**SUPPLIED MATERIAL:**
_ _ _ _ _ _ _

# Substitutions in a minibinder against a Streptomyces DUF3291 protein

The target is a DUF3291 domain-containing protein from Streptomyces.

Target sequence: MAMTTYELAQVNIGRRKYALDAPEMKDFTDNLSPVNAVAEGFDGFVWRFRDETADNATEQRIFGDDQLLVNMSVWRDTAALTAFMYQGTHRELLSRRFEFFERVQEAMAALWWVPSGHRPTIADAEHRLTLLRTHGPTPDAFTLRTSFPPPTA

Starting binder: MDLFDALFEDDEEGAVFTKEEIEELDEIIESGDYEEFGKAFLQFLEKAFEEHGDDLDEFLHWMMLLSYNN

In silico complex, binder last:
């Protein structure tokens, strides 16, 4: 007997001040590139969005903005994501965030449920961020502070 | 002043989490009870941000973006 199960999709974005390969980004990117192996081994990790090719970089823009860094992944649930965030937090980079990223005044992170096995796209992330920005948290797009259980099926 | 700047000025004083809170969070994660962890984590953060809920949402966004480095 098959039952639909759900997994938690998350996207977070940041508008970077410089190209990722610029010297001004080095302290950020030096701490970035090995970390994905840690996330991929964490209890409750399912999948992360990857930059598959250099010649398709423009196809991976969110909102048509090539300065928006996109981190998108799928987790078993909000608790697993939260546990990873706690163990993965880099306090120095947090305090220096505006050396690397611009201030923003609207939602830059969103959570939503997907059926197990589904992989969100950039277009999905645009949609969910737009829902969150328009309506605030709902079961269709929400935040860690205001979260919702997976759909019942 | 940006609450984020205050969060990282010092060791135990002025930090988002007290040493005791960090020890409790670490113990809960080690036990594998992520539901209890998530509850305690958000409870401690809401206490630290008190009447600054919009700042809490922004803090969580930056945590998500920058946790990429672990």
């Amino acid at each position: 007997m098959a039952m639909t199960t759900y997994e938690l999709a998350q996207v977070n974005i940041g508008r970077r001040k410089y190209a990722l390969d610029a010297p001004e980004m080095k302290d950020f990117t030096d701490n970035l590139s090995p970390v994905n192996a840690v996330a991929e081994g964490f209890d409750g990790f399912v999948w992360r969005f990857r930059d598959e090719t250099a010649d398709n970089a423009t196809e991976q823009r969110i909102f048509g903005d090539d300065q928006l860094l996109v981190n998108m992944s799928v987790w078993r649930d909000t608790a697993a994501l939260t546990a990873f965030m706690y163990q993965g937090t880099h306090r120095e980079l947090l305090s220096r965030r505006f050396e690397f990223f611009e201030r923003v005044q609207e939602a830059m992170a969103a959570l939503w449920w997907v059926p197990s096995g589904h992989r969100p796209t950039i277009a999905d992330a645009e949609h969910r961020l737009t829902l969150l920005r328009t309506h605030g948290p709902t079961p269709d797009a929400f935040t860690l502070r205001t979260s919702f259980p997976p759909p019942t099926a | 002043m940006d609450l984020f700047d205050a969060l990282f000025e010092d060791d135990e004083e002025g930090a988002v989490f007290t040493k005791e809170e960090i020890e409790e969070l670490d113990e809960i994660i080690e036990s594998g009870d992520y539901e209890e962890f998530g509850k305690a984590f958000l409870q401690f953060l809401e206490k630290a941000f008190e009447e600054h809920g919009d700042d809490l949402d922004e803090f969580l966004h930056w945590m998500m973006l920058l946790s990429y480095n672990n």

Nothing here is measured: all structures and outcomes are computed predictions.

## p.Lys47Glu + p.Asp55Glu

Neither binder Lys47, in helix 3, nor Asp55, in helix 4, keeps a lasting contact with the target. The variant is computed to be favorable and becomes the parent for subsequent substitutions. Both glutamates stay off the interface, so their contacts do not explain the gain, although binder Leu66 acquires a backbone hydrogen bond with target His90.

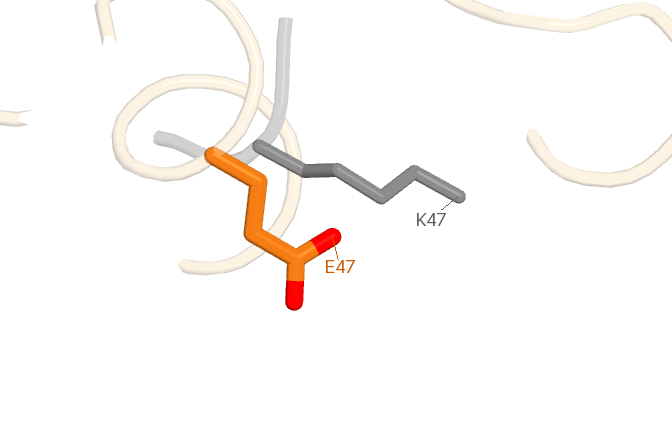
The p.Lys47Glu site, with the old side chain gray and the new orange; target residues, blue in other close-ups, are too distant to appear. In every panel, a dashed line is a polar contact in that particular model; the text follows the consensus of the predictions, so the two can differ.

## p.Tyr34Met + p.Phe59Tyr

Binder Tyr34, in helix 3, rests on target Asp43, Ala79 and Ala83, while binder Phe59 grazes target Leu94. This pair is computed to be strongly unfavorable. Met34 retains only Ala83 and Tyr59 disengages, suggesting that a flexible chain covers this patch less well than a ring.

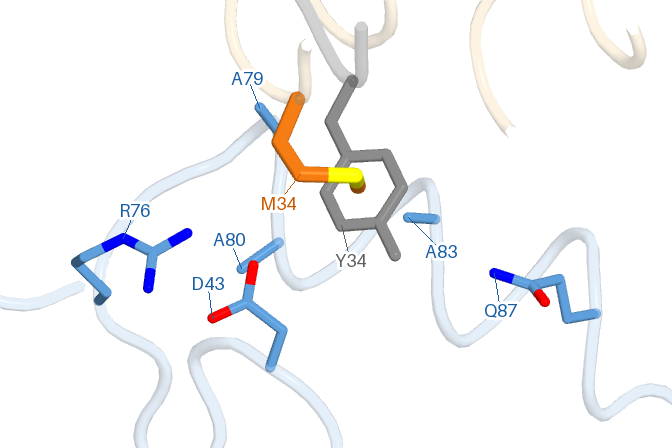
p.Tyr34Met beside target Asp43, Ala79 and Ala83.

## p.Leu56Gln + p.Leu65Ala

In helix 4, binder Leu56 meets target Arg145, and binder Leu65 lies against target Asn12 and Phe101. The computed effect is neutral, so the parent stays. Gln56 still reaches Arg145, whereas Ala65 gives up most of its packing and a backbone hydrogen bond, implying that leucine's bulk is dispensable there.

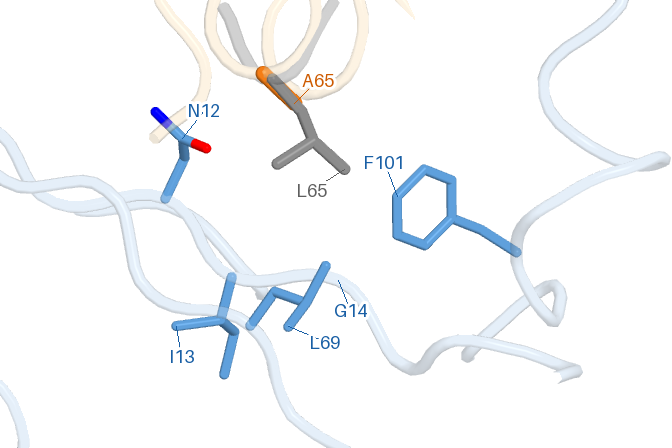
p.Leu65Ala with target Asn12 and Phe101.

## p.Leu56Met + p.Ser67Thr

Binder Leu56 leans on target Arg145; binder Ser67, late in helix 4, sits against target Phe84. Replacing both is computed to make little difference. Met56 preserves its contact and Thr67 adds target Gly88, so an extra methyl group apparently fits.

_ _ _ _ _ _ _

**EXERCISE DETAILS:** Print nothing but the lines from the line with "p.Leu65Ala with target Asn12 and Phe101." to the last line of the records above. Both of those lines count.

**SOLUTION TO THE EXERCISE:**
p.Leu65Ala with target Asn12 and Phe101.

## p.Leu56Met + p.Ser67Thr

Binder Leu56 leans on target Arg145; binder Ser67, late in helix 4, sits against target Phe84. Replacing both is computed to make little difference. Met56 preserves its contact and Thr67 adds target Gly88, so an extra methyl group apparently fits.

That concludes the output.